= Problem description =
Output, word for word, the lines of this listing that fall between the line with "4. E64R + I67A" and the line with "L63N + E64Y is", counting both of those lines, and no others.

━━━━━ Data for the task ━━━━━

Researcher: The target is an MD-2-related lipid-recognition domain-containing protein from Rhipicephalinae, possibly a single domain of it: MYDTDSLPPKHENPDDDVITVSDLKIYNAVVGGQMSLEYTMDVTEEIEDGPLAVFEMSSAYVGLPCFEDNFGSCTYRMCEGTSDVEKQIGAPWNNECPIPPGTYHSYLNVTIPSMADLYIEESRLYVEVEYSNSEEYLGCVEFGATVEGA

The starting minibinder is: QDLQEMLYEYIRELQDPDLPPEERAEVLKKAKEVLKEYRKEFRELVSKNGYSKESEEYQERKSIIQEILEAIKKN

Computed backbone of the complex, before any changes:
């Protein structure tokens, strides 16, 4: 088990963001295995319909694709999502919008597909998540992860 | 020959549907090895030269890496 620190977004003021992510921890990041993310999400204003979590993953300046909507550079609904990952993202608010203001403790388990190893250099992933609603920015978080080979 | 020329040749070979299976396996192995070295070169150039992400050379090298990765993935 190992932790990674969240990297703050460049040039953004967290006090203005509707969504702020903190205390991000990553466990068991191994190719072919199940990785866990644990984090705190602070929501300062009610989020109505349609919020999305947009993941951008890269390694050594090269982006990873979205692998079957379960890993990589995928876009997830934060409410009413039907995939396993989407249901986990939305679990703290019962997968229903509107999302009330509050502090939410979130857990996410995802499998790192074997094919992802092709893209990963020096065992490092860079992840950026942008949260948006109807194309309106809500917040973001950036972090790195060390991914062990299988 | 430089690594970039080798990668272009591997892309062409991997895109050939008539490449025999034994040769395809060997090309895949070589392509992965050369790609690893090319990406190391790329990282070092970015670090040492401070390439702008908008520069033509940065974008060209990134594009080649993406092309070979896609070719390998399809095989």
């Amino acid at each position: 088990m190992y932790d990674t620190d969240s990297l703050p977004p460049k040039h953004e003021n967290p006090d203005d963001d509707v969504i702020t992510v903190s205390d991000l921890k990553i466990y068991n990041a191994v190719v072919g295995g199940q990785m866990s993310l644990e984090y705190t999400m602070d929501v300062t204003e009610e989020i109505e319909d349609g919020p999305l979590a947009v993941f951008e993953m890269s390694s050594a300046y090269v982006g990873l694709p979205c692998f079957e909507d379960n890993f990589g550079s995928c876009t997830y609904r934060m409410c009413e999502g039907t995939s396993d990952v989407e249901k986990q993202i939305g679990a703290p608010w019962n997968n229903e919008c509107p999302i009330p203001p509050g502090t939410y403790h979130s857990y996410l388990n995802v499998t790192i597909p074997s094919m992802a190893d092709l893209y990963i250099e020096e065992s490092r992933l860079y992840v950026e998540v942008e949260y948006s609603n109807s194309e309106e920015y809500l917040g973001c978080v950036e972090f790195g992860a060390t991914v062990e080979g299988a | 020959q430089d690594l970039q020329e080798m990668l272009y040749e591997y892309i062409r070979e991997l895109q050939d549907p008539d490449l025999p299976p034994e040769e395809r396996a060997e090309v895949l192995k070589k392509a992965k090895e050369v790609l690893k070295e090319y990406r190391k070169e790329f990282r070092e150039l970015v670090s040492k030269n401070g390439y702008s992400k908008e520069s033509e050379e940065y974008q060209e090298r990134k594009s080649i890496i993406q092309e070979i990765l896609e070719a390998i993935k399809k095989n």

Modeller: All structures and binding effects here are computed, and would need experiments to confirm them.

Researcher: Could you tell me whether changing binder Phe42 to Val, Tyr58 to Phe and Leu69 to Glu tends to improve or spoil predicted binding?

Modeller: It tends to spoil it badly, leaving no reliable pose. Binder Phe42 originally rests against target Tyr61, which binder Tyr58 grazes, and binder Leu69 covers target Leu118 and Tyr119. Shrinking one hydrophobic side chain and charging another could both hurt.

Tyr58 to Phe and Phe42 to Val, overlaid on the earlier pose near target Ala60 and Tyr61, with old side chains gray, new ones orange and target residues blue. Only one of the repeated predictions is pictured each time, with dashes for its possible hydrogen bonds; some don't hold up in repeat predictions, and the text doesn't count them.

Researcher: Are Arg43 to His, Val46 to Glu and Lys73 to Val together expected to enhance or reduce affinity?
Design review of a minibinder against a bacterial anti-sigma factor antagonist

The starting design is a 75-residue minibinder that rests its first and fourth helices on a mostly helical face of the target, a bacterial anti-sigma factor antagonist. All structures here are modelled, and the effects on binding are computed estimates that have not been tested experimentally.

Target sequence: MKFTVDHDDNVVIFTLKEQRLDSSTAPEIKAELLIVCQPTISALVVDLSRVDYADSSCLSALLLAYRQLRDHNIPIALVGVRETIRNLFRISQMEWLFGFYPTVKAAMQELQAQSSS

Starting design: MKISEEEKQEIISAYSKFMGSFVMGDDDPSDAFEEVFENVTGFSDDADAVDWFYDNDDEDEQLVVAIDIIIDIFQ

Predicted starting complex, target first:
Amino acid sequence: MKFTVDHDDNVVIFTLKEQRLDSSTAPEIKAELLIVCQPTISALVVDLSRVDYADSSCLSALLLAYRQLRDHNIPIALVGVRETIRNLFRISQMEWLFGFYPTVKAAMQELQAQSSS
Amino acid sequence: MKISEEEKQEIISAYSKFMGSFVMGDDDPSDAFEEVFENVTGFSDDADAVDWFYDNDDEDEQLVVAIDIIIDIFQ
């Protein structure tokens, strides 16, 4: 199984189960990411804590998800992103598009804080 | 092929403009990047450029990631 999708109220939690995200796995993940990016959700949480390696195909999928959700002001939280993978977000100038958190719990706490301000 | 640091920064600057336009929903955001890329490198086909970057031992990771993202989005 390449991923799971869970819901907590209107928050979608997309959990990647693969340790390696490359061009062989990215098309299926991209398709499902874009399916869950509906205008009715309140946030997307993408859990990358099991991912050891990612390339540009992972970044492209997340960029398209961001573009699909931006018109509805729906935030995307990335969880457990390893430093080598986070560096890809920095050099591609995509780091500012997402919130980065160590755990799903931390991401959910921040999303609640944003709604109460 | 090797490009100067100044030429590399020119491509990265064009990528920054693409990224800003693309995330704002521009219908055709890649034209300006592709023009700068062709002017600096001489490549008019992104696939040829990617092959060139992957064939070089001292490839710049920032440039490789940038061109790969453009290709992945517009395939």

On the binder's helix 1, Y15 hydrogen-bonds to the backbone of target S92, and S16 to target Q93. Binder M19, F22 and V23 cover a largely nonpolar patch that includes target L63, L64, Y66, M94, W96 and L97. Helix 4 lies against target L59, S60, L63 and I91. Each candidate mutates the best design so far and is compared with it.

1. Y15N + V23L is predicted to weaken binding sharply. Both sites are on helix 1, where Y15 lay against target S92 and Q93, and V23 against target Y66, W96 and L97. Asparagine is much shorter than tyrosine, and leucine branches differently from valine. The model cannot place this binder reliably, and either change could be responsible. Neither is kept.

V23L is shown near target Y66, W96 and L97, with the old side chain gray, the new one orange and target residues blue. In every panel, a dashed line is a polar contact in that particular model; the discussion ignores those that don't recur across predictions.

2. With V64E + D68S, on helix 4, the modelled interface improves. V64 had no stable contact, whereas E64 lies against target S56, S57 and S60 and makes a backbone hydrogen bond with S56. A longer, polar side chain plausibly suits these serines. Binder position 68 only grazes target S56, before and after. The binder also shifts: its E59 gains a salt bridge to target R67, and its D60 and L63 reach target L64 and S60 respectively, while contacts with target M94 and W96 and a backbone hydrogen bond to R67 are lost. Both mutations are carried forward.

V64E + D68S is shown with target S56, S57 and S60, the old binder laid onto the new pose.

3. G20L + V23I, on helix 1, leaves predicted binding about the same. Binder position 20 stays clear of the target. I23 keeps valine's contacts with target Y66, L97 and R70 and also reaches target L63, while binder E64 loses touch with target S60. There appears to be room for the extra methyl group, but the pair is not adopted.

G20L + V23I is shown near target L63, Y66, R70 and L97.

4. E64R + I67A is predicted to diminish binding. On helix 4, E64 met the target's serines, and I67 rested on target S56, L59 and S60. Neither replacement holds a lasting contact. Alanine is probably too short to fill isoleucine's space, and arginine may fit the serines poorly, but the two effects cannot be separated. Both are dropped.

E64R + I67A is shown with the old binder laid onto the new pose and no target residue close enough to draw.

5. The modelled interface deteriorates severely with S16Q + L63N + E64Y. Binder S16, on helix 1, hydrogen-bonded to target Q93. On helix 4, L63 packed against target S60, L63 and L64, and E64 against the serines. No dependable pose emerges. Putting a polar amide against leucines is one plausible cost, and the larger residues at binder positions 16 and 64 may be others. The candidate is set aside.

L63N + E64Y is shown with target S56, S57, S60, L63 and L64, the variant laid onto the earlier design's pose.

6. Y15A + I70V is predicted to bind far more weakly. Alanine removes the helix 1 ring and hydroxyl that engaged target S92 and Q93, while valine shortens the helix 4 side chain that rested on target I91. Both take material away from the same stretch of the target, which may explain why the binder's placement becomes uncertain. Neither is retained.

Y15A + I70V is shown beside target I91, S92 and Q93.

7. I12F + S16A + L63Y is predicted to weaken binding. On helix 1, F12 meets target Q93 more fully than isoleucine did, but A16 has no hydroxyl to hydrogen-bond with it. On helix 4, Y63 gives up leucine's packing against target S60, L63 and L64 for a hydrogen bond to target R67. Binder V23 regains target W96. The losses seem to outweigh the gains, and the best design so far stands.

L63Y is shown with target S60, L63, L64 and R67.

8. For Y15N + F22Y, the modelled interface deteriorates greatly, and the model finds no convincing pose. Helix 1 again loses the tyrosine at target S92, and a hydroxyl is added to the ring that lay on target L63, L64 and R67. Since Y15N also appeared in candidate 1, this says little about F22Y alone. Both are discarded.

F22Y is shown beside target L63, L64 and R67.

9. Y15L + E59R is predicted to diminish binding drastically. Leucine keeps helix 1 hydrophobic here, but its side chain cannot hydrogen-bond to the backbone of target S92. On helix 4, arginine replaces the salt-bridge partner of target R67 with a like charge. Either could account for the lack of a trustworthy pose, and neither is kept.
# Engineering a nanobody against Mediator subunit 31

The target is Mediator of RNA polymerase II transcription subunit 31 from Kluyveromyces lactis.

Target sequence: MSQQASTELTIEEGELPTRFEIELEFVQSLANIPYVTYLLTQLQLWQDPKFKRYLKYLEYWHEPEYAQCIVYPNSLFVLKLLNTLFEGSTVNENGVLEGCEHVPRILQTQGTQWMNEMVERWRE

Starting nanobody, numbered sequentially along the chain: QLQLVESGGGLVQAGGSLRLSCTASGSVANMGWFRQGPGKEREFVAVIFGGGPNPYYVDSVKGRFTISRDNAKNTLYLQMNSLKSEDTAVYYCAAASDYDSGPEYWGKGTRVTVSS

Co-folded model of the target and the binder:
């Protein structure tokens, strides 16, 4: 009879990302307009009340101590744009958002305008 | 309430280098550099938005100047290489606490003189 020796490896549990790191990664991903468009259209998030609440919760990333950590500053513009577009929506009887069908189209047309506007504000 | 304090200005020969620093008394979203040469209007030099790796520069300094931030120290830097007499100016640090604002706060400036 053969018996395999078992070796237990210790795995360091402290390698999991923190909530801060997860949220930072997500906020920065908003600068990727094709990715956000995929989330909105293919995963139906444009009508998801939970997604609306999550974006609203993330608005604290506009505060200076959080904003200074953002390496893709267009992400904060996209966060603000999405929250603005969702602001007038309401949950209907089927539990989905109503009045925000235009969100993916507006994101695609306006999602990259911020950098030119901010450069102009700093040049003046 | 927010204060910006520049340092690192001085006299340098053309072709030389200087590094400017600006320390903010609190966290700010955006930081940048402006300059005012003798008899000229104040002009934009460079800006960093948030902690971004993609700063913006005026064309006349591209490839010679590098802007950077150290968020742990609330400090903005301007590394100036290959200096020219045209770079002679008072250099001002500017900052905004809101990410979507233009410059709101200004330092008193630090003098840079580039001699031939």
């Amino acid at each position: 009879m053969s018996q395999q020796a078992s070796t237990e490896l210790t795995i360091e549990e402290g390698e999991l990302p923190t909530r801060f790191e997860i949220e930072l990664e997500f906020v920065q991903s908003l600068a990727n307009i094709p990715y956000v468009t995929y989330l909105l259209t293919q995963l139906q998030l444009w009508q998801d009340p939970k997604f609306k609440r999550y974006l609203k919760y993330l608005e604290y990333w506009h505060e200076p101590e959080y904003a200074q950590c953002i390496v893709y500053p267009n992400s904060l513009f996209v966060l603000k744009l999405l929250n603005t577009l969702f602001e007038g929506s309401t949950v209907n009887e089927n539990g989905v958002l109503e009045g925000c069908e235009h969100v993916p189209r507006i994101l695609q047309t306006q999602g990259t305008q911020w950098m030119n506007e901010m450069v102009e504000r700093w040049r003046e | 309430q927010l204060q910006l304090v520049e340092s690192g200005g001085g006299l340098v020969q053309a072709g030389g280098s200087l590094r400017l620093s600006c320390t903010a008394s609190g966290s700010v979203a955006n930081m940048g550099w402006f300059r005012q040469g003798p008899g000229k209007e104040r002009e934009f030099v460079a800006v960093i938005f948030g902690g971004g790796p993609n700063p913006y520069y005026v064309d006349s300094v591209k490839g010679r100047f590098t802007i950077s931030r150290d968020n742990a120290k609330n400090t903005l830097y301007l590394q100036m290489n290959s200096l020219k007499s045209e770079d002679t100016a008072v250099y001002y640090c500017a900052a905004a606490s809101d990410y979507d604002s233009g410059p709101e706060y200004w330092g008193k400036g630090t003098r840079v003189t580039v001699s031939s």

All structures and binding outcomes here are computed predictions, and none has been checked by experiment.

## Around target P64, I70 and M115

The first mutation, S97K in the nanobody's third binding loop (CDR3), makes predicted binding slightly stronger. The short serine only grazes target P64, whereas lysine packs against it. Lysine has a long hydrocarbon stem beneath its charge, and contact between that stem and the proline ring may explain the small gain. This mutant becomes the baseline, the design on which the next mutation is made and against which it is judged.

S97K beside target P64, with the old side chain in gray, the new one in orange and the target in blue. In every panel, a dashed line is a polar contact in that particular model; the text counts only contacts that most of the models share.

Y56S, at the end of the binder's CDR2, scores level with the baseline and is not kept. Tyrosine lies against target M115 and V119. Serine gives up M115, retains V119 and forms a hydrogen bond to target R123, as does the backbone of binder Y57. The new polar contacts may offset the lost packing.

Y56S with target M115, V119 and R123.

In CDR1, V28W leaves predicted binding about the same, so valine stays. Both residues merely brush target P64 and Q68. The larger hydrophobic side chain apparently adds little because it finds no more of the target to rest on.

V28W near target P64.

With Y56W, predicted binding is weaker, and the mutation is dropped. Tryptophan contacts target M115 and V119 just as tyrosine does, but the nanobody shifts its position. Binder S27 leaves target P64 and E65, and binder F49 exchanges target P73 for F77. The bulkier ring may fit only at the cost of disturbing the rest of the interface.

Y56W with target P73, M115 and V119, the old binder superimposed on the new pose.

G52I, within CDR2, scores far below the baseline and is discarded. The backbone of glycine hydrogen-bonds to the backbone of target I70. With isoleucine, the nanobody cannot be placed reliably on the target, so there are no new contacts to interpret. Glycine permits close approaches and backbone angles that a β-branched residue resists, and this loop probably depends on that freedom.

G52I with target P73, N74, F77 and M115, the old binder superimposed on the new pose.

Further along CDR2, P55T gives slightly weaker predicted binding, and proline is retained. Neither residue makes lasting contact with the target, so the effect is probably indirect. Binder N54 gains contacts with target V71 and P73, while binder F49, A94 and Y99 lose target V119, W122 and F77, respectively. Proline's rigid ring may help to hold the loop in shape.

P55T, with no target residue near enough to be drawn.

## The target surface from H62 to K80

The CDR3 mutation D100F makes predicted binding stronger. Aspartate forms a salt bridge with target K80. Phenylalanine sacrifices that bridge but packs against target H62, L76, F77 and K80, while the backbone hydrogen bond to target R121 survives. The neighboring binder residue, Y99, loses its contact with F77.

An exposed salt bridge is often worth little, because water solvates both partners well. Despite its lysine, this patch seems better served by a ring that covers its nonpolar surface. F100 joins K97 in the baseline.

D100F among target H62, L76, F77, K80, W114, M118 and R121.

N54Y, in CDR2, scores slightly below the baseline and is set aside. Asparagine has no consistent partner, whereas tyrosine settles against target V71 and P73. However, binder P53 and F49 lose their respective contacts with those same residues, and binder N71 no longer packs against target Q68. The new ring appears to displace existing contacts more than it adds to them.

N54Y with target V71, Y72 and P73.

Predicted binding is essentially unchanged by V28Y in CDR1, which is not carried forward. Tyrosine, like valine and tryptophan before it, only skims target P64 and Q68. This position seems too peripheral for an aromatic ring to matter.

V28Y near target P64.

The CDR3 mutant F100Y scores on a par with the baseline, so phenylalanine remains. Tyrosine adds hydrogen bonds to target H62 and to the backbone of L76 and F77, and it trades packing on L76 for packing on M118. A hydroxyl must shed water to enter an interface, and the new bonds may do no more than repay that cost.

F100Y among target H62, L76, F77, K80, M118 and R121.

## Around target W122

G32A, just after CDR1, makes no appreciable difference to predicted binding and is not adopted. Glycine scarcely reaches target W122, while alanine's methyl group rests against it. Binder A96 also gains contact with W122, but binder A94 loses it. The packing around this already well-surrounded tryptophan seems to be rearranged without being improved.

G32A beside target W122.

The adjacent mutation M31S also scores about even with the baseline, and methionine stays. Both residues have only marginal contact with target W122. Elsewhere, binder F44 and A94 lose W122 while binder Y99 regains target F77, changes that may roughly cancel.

━━━━━

= Answer area =
4. E64R + I67A is predicted to diminish binding. On helix 4, E64 met the target's serines, and I67 rested on target S56, L59 and S60. Neither replacement holds a lasting contact. Alanine is probably too short to fill isoleucine's space, and arginine may fit the serines poorly, but the two effects cannot be separated. Both are dropped.

E64R + I67A is shown with the old binder laid onto the new pose and no target residue close enough to draw.

5. The modelled interface deteriorates severely with S16Q + L63N + E64Y. Binder S16, on helix 1, hydrogen-bonded to target Q93. On helix 4, L63 packed against target S60, L63 and L64, and E64 against the serines. No dependable pose emerges. Putting a polar amide against leucines is one plausible cost, and the larger residues at binder positions 16 and 64 may be others. The candidate is set aside.

L63N + E64Y is shown with target S56, S57, S60, L63 and L64, the variant laid onto the earlier design's pose.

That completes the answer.